Mayor Sly James and St. Louis Mayor Francis Slay issued a joint media release. Both cities have passed minimum wage increases that face uncertain legal status.

The mayors noted that the secretary of state’s office has approved circulation of three initiative petitions to increase the state minimum wage of $7.65.

“Workers in our cities and across the state work at one, two, or sometimes even three jobs, but they still cannot earn enough to provide for themselves and their families,” James said.

The mayors said they hope business leaders who were against cities raising the wages would support a statewide increase.

Meanwhile last week, opponents of Kansas City’s increase to a $13 an hour minimum by 2020 submitted enough petition signatures to force a vote on whether to overturn it.

They will have to get in line.

Supporters of a raise to $15 an hour by 2020 have likely already forced a Nov. 3 vote on that proposal.

But their action to force that vote delayed the Aug. 24 enactment of the city law for $13 an hour, which city attorneys say could prevent any city raise at all.

That is because lawyers for Kansas City say cities could only legally raise the wage under a bill that allowed it until last Friday. That state bill, vetoed by the governor, clearly says cities cannot pass such laws unless they were enacted by last Friday, Aug. 28.

Mayor Slay on Friday signed a city increase into law there that phases in an increase to $11 an hour by 2018.

On Sept. 16, state lawmakers begin a veto session that could overturn the governor’s veto.

If that succeeds, Kansas City lawyers say, the city cannot raise the raise the minimum wage because it was not enacted by last Friday.

And then the scheduled Nov. 3 vote on a raise to $15 an hour would be meaningless, they say, and illegal if it passes.
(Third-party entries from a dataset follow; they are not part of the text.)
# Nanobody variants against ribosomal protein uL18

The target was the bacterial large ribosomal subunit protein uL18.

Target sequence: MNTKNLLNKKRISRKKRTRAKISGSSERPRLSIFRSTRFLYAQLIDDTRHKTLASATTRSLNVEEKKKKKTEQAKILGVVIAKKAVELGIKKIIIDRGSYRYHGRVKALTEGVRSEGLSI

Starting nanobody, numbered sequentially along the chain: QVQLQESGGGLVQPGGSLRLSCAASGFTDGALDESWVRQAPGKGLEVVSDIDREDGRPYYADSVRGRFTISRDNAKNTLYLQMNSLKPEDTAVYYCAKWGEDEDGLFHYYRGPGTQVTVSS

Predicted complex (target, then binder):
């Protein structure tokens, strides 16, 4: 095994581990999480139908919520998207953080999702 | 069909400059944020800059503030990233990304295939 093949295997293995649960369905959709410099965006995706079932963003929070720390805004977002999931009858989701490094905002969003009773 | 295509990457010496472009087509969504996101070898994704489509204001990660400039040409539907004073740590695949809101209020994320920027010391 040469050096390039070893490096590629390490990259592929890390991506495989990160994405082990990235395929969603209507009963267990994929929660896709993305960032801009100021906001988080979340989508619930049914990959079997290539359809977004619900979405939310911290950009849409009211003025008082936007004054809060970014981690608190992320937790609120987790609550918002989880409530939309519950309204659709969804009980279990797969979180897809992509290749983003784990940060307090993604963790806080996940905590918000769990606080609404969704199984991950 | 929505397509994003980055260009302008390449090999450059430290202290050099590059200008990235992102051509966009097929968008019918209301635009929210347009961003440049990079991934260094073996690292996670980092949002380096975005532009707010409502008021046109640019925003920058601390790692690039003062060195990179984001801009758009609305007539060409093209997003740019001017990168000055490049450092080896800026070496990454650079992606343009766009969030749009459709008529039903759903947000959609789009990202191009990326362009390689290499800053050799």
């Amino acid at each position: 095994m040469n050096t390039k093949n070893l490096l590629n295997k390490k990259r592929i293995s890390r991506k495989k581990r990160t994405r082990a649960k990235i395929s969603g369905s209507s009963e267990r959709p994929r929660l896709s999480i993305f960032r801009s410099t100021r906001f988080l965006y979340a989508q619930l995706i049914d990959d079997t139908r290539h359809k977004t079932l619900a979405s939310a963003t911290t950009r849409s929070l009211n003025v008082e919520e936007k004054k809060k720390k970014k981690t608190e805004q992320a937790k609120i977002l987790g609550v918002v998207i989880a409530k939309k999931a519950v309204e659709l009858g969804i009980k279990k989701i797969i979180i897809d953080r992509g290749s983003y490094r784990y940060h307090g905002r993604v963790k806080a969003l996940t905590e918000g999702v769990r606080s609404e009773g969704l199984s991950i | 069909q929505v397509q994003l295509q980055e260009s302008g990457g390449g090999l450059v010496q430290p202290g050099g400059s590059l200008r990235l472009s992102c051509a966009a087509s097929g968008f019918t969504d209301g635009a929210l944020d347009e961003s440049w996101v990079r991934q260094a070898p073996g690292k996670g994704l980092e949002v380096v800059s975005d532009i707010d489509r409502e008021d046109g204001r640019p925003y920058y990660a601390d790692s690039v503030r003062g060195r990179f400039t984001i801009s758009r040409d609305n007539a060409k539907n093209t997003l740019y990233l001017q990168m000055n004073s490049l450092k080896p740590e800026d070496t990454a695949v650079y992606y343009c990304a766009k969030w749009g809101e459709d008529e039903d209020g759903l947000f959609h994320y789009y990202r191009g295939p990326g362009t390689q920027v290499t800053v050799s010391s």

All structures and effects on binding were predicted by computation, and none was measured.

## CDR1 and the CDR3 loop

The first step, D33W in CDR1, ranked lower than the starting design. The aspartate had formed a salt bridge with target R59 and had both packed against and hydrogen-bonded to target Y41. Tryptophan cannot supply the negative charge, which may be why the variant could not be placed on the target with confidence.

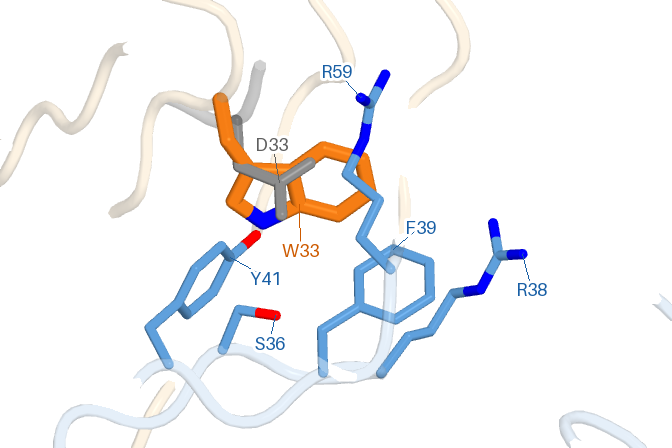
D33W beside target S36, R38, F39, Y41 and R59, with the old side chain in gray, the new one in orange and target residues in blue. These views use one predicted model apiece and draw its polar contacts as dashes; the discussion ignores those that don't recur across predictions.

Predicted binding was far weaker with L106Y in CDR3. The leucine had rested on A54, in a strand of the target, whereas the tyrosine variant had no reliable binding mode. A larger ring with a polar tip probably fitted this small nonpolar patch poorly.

In putting it on the ballot, the city council included an untested legal clause that said election officials can call off the vote if the veto is overridden.

If it is not overridden, Kansas City and St. Louis lawyers take different positions.

Kansas City lawyers say current law forbids city increases and St. Louis lawyers say it does not.

The state bill that would allow city increases if done before Aug. 28, St. Louis lawyers say, amounts to state lawmakers admitting that current law allows city increases.

No matter which way the veto override goes, there appears to be one certainty: much work for lawyers and judges.